Volto a dizer: o Cebes é a minha casa, é a minha escola. Eu acho que o trabalho no Cebes foi formativo e o Brasil também, né? Interessante o Luizinho colocar que essa dimensão continental ajuda a gente a perceber a necessidade de adaptar para o contexto local, o contexto regional, dos diferentes estados, das diferentes necessidades, inclusive das grandes iniquidades. Essa necessidade de adaptação, a capacidade de aprender com as boas experiências as boas práticas é algo que fizemos muito na época dos seminários, e depois nos livros, um estudo sistematizado para entender o que funciona, de que maneira, ver como adaptar essas práticas e replicá-las.

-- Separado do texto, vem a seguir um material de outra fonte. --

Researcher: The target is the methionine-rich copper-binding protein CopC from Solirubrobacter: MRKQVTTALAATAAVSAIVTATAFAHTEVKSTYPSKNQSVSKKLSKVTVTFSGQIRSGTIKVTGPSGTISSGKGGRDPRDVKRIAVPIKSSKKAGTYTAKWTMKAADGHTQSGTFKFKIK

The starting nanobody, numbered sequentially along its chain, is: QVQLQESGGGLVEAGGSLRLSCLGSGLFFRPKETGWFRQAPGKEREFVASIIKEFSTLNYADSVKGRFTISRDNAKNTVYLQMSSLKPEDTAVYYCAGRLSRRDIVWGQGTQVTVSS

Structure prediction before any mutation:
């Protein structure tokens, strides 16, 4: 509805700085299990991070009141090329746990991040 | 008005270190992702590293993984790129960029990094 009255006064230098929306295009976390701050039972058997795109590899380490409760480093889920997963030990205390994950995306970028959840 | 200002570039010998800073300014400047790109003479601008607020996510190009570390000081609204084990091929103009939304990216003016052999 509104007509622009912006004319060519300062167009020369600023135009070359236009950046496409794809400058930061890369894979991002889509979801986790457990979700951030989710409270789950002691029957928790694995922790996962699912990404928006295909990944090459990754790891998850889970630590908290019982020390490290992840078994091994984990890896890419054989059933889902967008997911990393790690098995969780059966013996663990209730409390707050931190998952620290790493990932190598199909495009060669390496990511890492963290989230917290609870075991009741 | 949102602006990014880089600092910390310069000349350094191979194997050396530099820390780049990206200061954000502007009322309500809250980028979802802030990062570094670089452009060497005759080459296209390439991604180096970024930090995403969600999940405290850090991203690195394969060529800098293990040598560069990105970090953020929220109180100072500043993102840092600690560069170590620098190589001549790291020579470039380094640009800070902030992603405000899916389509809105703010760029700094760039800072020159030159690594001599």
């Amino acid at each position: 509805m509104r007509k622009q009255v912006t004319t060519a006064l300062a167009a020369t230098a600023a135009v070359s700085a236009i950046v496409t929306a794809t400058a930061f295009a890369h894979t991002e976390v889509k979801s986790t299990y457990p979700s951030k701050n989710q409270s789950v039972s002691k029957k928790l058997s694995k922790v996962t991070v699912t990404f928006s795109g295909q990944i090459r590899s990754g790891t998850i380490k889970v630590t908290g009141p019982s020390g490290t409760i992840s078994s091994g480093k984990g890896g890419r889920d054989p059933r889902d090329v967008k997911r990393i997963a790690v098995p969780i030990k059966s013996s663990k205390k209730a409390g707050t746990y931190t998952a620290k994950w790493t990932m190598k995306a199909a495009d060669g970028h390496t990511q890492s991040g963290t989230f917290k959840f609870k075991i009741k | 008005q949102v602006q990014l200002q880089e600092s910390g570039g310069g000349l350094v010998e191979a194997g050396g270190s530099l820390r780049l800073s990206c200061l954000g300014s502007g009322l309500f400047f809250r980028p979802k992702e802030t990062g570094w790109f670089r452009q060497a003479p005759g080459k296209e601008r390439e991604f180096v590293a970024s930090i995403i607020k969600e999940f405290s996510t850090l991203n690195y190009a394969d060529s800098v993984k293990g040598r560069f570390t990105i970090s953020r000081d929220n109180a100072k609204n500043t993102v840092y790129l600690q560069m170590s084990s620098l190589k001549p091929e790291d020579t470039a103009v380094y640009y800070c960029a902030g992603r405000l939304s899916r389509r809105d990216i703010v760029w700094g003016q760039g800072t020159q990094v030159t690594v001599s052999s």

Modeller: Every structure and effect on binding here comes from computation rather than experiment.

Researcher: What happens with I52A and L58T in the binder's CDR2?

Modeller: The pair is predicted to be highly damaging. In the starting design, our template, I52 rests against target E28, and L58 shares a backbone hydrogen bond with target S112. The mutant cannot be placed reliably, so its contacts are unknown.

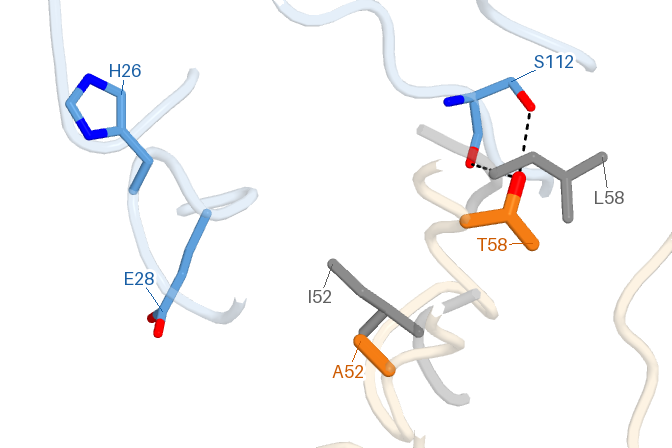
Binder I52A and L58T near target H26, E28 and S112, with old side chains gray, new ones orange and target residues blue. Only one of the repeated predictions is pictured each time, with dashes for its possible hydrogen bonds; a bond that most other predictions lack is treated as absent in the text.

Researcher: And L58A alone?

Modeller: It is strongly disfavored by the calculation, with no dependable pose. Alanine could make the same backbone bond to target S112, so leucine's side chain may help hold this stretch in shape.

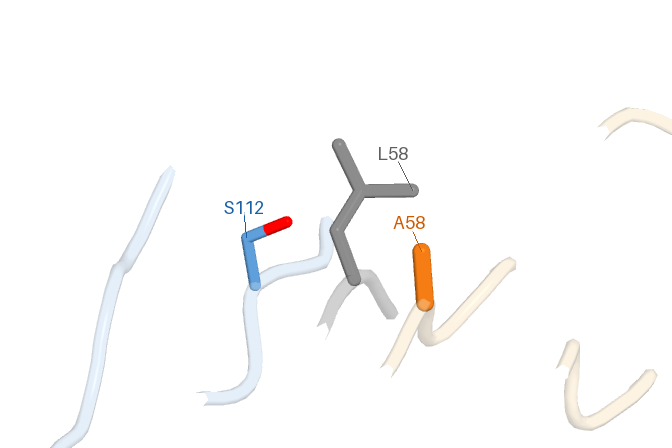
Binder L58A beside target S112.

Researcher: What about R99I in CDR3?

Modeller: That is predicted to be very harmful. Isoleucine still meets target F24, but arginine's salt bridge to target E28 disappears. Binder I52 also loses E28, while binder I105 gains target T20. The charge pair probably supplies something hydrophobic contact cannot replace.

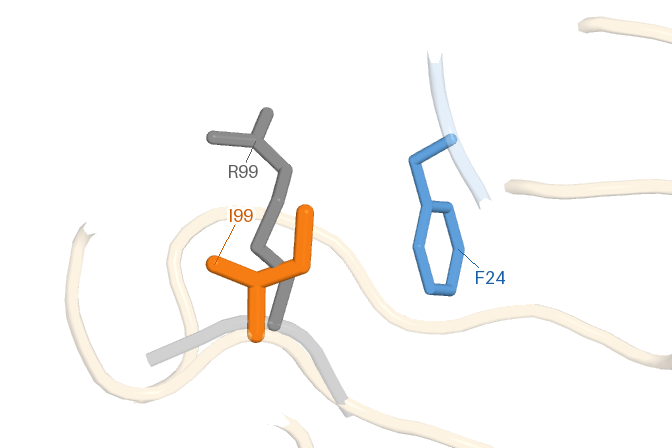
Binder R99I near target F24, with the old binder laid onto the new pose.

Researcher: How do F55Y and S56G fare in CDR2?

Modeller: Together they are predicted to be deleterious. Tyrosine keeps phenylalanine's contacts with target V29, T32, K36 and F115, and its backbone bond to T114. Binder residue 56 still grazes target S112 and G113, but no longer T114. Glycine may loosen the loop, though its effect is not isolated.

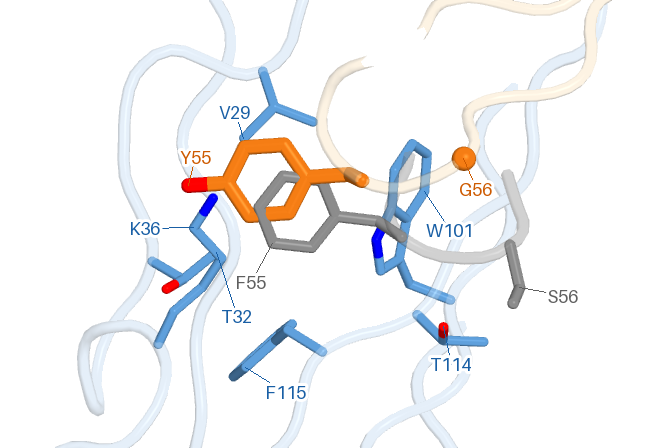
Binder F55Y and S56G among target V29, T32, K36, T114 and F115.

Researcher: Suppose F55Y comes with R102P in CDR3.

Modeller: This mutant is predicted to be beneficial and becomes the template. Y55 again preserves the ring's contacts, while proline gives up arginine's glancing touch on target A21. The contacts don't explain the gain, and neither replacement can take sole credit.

Eu acho que o Brasil é esse laboratório incrível para boa parte do mundo. Esse país enorme, esse país muito rico e ao mesmo tempo com tantas iniquidades. Um país que empurra a vanguarda. A gente viu o Brasil, no ano passado, ser esse ator importante para discussão da Saúde indígena dentro da OMS. Um tema também é puxado pela região, que está na OPAS desde 2016, e levou quase uma década para que essa que essa mesma discussão pudesse ser aprovada no âmbito global. O Brasil, no ano passado, com a sua presença no G20, também colocou a saúde num lugar muito importante, um lugar central da discussão.

A experiência do Cebes é parte dessa capacidade de observar o Brasil e pensar no Brasil quase como um piloto para o mundo, porque dentro do Brasil a gente tem Suíças e Haitis. É o que o que eu guardo de mais forte em mim, uma coisa que eu vou levar sempre comigo ou para onde quer que eu que eu vá, para onde essa jornada agora vai me levar.